There is No Voter Fraud in Texas, But There is an Attack on the Freedom to Vote
Though widely searched for, there is no election fraud in Texas. Attorney General Ken Paxton’s office spent 22,000 hours looking for evidence of voter fraud in Texas, only to find 16 cases of false addresses on registration forms in a pool of nearly 17 million registered voters. In the end, the secretary of state’s office declared the election “smooth and secure.”
Despite the election audit’s confirmation that Texas elections are secure, the Texas legislature passed SB 1 last year which takes aim at honest, American voters in the name of election integrity.
In reality, the only thing SB 1 accomplishes is making it significantly harder for citizens to vote and for election officials to do their job.

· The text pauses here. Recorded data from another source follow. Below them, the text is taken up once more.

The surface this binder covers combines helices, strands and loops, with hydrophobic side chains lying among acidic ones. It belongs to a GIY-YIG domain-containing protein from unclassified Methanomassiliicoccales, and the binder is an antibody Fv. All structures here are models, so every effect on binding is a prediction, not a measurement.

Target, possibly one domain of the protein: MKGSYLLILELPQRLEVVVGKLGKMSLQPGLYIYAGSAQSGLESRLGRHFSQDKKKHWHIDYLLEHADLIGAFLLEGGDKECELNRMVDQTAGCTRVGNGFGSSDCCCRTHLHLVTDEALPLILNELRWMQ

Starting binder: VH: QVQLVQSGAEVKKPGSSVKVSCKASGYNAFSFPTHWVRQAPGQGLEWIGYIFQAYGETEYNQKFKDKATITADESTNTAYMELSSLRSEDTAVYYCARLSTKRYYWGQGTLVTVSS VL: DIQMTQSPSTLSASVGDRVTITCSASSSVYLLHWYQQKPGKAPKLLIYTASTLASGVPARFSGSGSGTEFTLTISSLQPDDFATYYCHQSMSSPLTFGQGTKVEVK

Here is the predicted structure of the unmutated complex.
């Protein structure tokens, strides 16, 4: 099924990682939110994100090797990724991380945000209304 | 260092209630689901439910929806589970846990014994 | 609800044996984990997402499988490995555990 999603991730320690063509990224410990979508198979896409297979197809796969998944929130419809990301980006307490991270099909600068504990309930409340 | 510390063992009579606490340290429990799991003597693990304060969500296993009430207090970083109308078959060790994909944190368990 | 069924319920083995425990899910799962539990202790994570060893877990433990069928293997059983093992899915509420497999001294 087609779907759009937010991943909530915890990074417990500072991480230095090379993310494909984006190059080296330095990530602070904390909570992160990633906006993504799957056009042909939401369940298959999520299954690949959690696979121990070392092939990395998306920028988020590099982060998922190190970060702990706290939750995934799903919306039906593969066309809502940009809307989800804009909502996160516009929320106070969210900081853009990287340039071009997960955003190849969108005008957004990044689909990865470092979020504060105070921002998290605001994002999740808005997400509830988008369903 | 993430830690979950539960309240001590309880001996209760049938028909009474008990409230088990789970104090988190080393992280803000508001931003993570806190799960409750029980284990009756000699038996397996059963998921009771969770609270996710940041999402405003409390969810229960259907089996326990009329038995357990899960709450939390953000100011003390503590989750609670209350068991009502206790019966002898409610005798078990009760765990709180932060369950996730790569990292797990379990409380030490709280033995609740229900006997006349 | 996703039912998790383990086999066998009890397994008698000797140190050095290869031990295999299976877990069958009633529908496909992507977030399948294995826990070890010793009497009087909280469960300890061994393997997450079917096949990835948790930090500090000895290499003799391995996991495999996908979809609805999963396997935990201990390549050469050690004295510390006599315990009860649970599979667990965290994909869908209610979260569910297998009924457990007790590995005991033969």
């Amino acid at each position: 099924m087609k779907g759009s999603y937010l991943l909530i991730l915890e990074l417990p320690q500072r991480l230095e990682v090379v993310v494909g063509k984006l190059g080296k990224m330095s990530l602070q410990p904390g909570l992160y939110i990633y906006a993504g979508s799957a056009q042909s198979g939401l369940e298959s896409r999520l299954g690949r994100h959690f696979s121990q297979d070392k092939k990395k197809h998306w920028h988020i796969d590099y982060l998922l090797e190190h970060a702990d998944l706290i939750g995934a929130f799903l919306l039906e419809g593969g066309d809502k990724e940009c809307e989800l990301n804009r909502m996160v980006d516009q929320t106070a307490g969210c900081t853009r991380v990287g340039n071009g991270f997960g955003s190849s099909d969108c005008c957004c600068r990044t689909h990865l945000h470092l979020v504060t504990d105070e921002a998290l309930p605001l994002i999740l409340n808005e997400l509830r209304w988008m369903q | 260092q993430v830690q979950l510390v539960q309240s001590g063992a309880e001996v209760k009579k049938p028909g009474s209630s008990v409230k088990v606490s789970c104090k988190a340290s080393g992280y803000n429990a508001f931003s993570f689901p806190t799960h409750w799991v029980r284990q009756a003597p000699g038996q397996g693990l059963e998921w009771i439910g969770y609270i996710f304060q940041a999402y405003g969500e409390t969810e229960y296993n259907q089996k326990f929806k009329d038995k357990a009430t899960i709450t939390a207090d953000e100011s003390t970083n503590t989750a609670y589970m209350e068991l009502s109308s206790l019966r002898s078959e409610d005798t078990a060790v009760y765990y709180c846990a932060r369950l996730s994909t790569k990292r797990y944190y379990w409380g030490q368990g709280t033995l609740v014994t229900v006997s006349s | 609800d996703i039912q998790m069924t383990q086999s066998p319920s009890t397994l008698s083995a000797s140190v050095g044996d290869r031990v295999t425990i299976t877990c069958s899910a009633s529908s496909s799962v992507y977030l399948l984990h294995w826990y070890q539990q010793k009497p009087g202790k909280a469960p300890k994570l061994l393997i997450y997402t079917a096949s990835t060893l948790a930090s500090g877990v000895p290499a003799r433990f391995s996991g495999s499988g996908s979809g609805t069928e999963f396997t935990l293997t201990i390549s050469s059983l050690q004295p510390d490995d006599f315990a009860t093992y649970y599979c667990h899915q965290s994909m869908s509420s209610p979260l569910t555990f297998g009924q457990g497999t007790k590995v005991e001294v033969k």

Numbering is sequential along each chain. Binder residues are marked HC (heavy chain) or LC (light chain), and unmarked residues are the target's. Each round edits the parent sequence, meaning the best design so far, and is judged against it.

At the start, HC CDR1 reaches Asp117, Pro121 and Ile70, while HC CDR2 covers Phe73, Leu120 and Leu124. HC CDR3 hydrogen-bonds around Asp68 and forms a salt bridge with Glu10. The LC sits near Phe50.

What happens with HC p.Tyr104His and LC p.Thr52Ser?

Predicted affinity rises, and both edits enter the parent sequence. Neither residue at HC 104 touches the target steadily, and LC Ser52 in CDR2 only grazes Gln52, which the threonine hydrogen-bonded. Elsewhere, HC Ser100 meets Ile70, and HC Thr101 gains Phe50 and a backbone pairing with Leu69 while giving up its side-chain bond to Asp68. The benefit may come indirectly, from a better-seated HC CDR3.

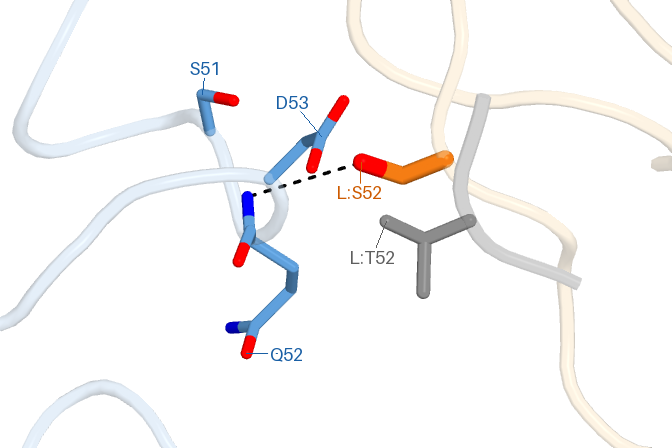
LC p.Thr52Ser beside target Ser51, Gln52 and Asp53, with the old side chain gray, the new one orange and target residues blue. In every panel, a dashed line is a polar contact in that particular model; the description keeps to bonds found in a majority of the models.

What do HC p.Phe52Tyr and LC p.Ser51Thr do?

SB 1 Causes Extreme Uptick in Ballot Rejection
Election officials are preparing for an influx in rejected mail-in ballots because of the new ID rules enacted by SB 1.
SB 1 requires voters to provide a driver’s license number or the last four digits of their Social Security number on their mail-in voting applications and ballots. The number provided must match what the state has on file for any given voter. If a voter submits their social security number instead of their driver’s license, their ballots run the risk of being rejected.
After Texas’ March 1 primaries, it is clear just how effective SB 1 is at silencing American voices. In Harris County, officials are seeing an 11 percent rejection rate specific to the new laws. In Travis County, they were rejecting about half of the mail-in ballot applications they received.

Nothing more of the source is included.